## What this task involves
For the material below, the sole required output is the number of lines that include "acid".

## Given entries
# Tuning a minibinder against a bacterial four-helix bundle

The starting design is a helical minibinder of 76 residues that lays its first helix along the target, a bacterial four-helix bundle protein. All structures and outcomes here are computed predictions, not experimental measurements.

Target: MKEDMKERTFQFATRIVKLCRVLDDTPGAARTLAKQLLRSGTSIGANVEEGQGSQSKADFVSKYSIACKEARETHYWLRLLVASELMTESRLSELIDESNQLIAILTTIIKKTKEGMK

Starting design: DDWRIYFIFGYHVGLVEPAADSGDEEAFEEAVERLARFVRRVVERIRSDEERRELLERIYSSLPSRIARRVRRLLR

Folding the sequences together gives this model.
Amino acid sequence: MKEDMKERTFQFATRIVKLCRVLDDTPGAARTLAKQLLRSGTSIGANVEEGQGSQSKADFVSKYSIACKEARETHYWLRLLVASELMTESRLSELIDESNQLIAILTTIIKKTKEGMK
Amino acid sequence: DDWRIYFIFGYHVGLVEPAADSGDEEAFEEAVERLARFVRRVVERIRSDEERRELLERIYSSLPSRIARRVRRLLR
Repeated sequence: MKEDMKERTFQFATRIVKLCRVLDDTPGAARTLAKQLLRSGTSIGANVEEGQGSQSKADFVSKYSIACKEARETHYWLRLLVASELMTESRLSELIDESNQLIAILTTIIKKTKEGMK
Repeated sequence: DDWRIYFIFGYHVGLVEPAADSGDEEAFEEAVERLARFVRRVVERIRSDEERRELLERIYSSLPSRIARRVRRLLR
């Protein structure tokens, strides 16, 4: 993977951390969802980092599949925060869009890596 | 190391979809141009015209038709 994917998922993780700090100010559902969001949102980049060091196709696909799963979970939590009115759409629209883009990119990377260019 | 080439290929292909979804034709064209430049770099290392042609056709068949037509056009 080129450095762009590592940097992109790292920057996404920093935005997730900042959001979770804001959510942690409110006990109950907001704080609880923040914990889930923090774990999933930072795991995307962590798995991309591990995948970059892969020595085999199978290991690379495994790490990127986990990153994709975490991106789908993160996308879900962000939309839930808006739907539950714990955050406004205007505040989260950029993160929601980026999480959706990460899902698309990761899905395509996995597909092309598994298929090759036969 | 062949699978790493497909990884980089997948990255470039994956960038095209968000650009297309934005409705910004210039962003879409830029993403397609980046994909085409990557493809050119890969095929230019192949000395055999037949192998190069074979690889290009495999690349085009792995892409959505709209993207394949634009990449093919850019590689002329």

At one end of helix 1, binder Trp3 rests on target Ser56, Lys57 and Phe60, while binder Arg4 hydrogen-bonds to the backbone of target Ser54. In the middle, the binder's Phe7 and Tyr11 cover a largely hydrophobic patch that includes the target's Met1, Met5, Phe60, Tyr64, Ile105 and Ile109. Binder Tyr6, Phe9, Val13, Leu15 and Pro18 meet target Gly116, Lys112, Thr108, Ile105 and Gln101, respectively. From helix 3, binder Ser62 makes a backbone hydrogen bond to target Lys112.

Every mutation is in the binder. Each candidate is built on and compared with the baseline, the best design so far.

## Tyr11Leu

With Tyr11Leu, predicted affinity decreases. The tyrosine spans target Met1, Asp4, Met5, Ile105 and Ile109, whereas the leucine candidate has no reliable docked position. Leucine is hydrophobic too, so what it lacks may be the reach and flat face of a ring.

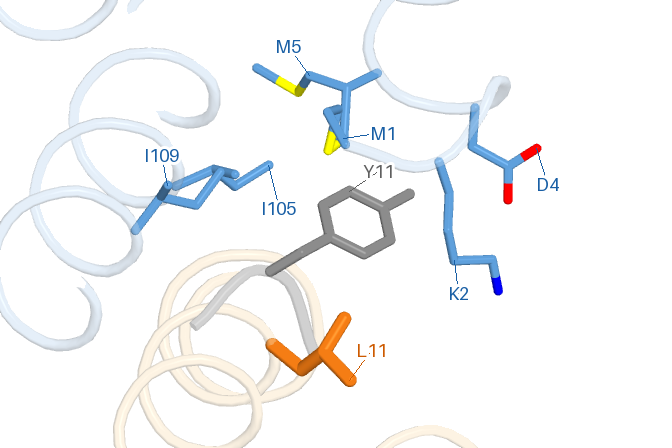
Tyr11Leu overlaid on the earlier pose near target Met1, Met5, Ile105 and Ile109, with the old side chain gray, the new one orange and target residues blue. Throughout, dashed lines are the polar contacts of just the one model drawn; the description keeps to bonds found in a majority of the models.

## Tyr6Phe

## Answer space
2